The period between June to October is identified as the breeding season of malaria vector– Plasmodium vivax (Pv) and Plamodium falciparum (Pf). Traditionally, chloroquine is the cheapest and widely used anti–malarial drug. However, incomplete and improper use results into ineffectiveness.
The first case of resistance of Pf to chloroquine was reported in the India in 1973 from Assam. To combat the drug resistance in malaria, the national drug policy on malaria in 2010 recommended the use of combination therapy including Artesunate plus Sulfadoxine Pyrimethamine for treatment.
As per the National Vector Borne Disease Control Programme, the anti–malarial drug resistance is negligible, around 3–4 percent of total malaria cases.
However, according to general physician and former president of Indian Medical Association Pune Dr Avinash Bhondwe, who frequently reports drug–resistant malaria cases, combination therapy is not cost effective and resistance to them is also observed.
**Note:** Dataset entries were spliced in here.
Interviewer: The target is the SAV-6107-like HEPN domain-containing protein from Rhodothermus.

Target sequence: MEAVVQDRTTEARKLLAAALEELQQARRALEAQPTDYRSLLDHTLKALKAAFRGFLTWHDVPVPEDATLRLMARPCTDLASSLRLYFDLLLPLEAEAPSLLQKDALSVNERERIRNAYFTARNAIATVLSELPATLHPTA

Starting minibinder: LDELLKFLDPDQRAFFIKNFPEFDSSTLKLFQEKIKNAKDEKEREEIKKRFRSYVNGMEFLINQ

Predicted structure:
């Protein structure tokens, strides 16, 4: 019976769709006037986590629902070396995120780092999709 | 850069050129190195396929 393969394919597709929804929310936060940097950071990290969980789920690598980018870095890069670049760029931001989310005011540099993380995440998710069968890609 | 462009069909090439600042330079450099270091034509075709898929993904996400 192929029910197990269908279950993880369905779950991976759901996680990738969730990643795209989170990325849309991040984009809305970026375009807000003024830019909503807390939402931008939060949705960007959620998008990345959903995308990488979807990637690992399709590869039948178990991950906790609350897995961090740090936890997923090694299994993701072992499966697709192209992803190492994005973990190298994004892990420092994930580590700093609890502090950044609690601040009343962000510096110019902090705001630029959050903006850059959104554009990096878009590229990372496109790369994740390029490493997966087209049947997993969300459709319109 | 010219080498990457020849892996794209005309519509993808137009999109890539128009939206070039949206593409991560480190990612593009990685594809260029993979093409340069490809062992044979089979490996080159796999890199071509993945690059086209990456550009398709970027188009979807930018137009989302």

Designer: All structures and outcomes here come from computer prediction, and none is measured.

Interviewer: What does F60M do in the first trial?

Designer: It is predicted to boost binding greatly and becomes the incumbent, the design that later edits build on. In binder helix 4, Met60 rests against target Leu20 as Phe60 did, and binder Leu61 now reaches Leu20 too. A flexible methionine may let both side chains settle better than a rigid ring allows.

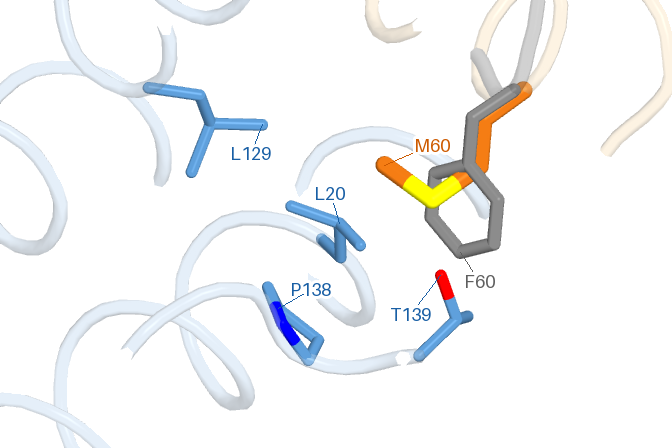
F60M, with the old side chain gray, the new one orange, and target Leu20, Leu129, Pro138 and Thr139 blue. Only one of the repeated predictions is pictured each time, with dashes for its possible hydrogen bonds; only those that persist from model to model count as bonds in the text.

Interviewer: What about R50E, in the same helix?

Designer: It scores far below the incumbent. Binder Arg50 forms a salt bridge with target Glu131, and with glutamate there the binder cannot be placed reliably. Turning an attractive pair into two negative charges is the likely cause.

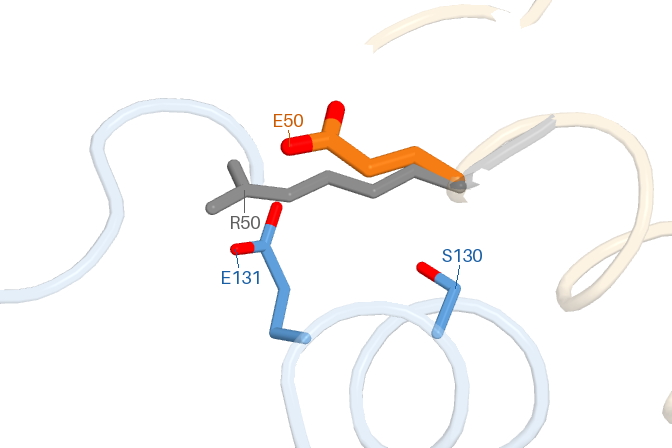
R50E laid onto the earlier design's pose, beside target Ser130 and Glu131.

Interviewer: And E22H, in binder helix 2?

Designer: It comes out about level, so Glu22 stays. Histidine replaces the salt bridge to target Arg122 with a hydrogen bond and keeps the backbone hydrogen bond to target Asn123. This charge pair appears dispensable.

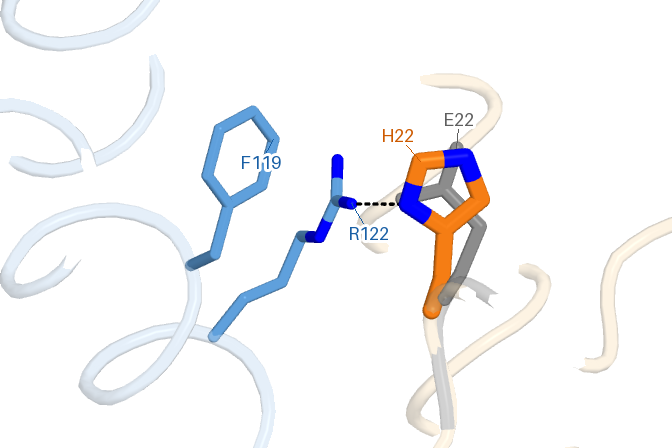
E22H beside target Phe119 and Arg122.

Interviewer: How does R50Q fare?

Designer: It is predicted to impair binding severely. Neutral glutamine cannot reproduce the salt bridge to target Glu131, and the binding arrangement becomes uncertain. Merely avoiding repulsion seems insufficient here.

"Overall unhygienic conditions in public places, lack of adequate knowledge about anti–malarial treatment by the physicians and lack of eradication treatment are responsible for the failure of the Malaria Control Programme in the country," he said.
"The dosage of chloroquine differs from age–to–age. In case of an adult, four tablets are administered on the first day of treatment, followed by two tablets after six hours. Then two tablets are given for two days each," Bhondwe said.
He pointed out that this curative treatment should be followed by eradicative treatment, which often is neglected. "Even after the curative treatment, the protozoa (Plasmodium) remains in the liver. It may relapse, whenever favourable conditions are available. During the eradication treatment, drug namely primaquine is administered for 14 days for complete eradication of the vector from the body."
He mentioned that in the government healthcare set up, only chloroquine is given and not the eradication therapy. The district malaria officer Dr ST Pardeshi admitted the risk of anti–malarial drug resistance, but said that no such case has been reported in the district so far.
The State vigilance officer Dr Pradip Awate said that the as per the national drug policy on malaria, use of chloroquine was stopped in 2010 for the treatment of Pf malaria. "Only combination therapy is administered for Pf malaria. We also conduct workshops for general physicians on the national guidelines for the malaria treatment. The department also conducts random surveys on the drug–resistance malaria," he said.